En termes d'acclimatation, quand on habite à Marseille, le choc thermique doit être important, même si le froid sec est plus supportable que le fort vent finalement.
C'est exactement ça. D'ailleurs, il y a souvent du froid sec les jours de grand soleil. On est équipé et on y est préparé alors qu'à Marseille, on a un peu la flemme de mettre les grosses doudounes, les gants, le bonnet (rires).
Est-ce que cette expérience vous donne envie de vous exiler de manière permanente ?
Eye Of The Tiger ne prend quasiment pas de femmes, je ne sais pas pour quelle raison. Mais c'est vrai que, dès la première mise de gants, j'ai constaté un fossé technique et encore plus tactique, notamment sur quand mettre tel coup.
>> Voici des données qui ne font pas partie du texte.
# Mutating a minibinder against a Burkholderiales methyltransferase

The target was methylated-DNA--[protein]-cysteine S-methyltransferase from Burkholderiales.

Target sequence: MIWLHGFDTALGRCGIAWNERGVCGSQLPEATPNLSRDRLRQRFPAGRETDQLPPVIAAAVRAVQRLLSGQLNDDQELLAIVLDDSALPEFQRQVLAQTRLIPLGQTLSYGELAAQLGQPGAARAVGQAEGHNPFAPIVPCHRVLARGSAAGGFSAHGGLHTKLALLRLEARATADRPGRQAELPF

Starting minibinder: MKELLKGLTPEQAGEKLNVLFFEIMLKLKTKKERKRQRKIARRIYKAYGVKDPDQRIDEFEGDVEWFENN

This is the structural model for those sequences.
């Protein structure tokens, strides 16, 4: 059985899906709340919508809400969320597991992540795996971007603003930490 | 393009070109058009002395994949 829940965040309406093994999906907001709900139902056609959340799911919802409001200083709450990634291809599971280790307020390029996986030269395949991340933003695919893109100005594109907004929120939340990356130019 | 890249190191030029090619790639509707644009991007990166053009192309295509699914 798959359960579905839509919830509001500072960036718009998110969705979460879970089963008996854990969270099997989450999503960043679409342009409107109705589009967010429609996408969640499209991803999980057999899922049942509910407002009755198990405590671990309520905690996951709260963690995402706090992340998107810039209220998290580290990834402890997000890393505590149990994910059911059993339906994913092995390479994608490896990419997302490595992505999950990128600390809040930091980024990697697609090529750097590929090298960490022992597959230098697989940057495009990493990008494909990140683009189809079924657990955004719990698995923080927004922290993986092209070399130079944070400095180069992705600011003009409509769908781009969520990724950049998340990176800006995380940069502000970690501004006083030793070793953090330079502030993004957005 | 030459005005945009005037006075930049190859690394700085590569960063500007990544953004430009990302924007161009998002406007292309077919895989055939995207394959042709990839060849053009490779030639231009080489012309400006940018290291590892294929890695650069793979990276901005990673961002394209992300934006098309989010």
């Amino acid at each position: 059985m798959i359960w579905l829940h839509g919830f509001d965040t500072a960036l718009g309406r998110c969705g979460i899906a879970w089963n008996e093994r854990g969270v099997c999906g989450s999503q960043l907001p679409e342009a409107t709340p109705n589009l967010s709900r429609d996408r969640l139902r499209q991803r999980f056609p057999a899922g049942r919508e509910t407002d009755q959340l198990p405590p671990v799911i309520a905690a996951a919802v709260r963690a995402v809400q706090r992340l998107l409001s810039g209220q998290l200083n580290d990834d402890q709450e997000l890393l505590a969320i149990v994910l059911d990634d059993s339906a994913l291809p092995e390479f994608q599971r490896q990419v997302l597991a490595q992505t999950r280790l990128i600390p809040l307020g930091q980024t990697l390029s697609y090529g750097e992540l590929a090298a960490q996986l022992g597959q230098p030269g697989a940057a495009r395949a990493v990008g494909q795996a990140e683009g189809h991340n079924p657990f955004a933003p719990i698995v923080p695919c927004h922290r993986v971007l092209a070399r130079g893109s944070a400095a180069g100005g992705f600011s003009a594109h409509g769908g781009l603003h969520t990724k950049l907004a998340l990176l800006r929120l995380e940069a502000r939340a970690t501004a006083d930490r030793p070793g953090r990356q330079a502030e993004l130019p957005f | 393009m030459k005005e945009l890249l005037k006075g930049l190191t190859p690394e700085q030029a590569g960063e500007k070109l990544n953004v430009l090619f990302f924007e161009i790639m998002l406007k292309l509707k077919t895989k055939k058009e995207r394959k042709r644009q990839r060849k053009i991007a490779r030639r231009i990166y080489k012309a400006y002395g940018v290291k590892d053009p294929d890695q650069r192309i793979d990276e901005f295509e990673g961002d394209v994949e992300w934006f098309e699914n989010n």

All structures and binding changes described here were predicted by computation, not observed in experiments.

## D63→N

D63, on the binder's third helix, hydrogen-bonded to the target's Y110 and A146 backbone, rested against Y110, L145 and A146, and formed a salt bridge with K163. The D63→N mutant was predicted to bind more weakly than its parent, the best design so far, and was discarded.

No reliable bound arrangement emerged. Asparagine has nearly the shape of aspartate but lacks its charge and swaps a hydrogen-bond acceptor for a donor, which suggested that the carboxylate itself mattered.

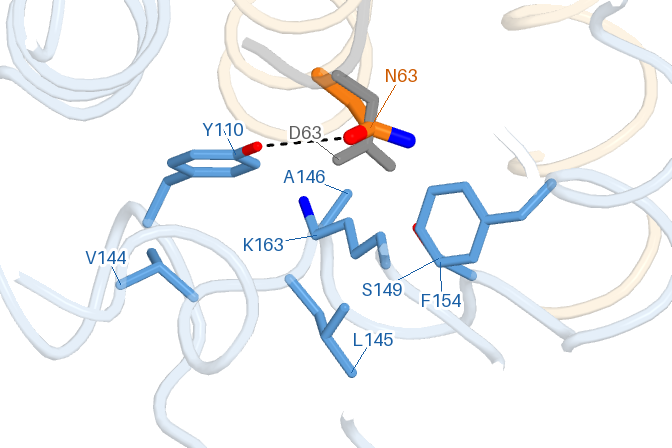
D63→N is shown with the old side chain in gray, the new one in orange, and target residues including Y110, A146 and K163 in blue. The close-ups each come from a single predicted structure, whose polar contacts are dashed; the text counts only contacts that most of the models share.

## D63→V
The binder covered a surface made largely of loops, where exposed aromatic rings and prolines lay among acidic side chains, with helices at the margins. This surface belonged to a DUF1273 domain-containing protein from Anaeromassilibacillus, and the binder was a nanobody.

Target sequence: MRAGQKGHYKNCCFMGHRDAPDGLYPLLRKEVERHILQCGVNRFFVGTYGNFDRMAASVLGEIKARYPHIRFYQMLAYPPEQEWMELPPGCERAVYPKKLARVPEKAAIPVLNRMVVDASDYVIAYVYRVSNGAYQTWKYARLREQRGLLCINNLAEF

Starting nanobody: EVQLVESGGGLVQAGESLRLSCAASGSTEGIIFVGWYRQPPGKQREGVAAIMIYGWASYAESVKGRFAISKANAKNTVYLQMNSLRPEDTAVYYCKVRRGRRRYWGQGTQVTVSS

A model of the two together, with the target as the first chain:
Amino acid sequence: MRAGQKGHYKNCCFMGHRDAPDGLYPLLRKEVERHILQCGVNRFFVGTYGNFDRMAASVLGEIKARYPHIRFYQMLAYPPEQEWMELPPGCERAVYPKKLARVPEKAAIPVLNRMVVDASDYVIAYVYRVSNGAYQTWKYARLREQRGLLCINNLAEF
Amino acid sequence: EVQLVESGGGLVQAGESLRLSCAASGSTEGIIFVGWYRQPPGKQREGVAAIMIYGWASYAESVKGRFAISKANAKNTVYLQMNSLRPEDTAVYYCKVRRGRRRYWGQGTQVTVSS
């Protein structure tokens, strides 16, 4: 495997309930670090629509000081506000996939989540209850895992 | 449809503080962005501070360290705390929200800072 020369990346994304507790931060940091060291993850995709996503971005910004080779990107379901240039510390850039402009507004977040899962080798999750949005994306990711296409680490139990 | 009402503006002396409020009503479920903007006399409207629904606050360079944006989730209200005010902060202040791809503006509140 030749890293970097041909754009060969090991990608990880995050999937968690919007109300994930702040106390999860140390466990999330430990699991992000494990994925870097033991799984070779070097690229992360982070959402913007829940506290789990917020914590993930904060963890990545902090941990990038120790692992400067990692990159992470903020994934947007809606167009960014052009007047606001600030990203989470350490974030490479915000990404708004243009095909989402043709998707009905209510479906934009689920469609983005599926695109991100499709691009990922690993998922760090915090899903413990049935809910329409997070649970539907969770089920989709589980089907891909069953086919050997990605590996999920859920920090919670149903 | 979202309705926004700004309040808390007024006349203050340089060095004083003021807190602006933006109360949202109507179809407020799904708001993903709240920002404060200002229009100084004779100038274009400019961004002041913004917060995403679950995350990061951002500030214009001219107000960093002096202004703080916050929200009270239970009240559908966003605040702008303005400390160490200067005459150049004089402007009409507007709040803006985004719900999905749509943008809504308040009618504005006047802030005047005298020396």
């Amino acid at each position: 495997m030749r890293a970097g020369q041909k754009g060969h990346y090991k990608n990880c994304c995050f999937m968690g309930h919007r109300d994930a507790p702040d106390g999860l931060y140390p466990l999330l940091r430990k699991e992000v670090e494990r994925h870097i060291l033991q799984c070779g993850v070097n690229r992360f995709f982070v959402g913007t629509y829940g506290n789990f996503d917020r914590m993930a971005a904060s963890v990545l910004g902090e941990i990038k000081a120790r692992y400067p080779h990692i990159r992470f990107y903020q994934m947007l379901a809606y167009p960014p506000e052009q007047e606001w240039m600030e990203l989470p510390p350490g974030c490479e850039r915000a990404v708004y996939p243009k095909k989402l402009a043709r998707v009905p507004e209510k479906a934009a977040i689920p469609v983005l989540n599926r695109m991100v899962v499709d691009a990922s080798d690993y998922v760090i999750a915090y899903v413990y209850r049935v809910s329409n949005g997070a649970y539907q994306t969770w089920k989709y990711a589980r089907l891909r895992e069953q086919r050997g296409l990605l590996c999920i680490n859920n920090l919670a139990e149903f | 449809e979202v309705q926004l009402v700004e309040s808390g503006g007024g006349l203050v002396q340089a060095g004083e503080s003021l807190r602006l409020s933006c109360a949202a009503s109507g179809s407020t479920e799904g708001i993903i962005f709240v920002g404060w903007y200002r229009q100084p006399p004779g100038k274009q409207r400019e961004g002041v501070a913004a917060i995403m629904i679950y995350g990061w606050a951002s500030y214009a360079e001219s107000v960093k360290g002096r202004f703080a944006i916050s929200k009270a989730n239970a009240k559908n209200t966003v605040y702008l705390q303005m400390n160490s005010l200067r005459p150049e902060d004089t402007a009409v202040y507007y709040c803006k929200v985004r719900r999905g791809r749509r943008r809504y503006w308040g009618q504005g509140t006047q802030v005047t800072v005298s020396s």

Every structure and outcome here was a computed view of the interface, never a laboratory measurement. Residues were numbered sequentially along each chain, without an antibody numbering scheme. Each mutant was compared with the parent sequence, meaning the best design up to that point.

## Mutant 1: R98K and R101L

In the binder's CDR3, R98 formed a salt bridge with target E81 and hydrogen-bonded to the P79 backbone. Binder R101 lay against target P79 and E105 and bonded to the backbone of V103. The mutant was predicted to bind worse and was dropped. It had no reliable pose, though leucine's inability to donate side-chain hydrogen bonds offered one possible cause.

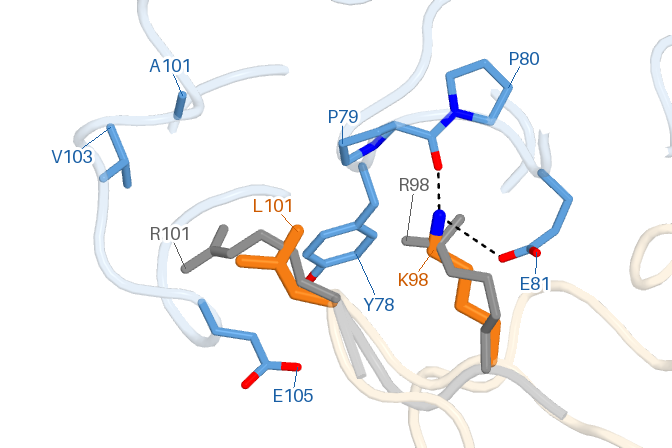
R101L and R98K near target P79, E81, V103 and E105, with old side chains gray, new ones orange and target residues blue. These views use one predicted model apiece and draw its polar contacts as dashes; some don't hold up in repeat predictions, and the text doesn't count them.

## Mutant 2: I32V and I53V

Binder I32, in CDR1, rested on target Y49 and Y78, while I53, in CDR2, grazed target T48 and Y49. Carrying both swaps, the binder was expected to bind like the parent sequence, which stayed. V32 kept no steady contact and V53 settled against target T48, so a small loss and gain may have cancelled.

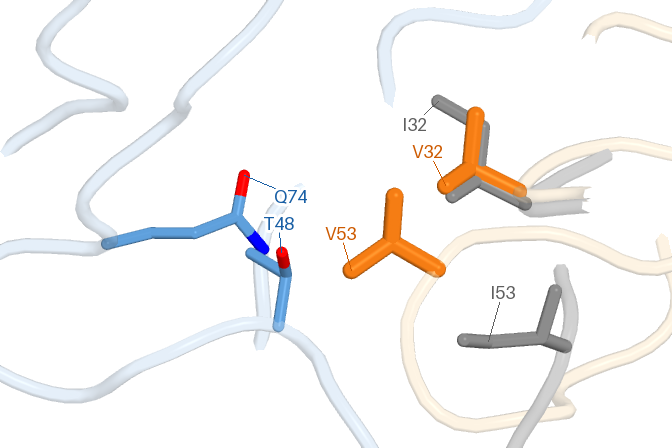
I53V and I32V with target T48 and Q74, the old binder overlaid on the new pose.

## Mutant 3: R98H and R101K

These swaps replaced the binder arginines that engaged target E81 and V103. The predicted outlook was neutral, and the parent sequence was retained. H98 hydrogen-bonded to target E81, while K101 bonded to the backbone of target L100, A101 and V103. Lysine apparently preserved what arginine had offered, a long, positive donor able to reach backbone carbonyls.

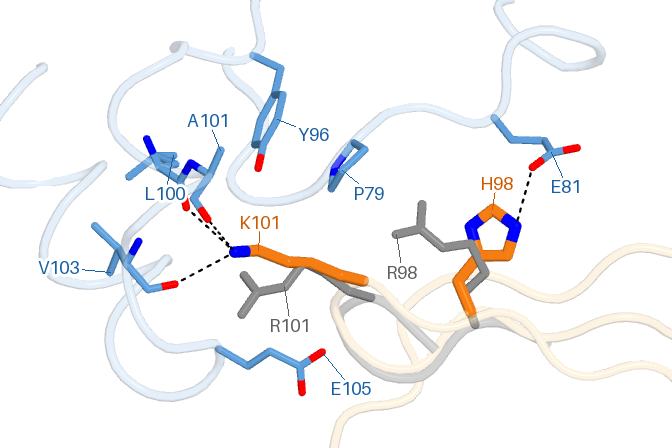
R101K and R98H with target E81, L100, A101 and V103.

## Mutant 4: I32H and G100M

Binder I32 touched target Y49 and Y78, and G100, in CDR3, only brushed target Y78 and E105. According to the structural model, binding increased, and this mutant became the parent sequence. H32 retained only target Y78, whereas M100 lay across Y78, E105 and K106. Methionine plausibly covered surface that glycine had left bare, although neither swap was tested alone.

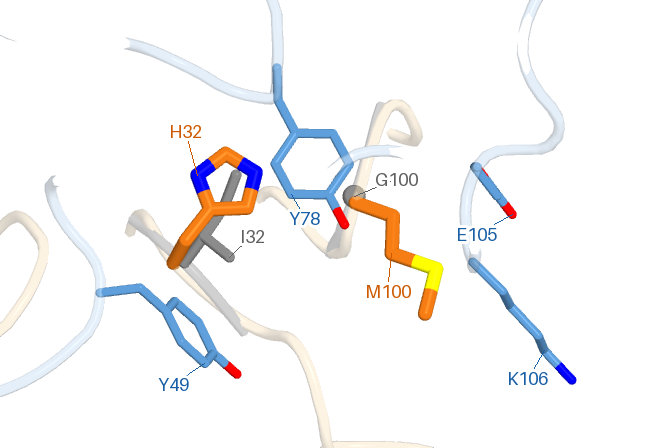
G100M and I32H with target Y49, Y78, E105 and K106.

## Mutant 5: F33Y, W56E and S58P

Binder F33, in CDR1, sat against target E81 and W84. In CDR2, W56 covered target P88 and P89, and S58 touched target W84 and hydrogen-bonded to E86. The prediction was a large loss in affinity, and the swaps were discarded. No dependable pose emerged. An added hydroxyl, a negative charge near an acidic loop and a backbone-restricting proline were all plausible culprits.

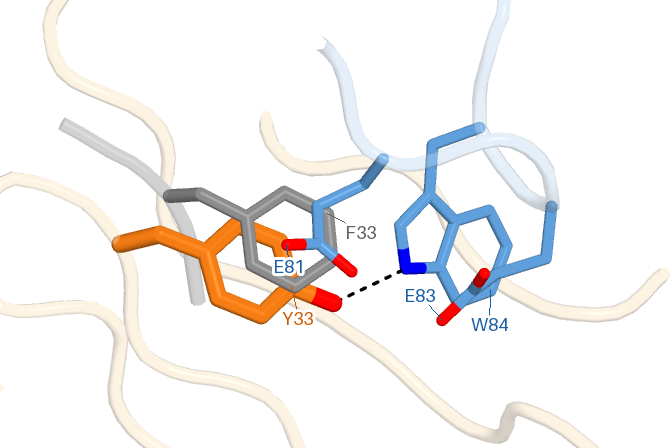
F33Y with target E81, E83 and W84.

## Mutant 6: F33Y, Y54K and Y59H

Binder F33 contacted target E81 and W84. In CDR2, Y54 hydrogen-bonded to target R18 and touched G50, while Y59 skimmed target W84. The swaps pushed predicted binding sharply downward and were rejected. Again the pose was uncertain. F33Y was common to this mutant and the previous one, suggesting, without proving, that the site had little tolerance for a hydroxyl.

Si je reste dans l'optique de continuer la boxe et de viser le haut niveau, il faudra que je parte. Ce serait un gros changement dans ma vie. J'ai 33 ans, je dois aussi penser à ce que je voudrais faire dans l'après-boxe, notamment via ma société Carré Cordé. Avec 5 ans de moins, je serais partie, ça j'en suis sûre. En boxe, je sais que je ne réussirai jamais chez moi. J'ai fait un championnat du monde WBC aux États-Unis et même dans mon club certains n'étaient pas au courant !
Le combat de Caroline Veyre avait lieu à Grand Rapids, la ville natale de Floyd Mayweather Jr. Comment est perçue la boxe là-bas, notamment lors du gala ?
C'était le co-main event, dans une petite salle de théâtre qui était remplie. Il y avait de l'ambiance et la décision a été controversée car Caroline a fait le même combat que contre moi et toute la salle a hué. Par rapport à ce que Caroline fait à l'entraînement, avec son coup d'oeil et sa technique, on aurait dit qu'elle ne se contrôlait pas et qu'elle stressait. Par ailleurs, de l'autre côté de l'Atlantique, les managers créent des opportunités. Si tu ne fais rien, personne ne va t'appeler. Eux, ils n'ont pas le temps, c'est du lundi au dimanche. Caroline fait des photos, des séquences pour ses réseaux sociaux, de la com'. C'est le modèle américain, il faut que ça bouge.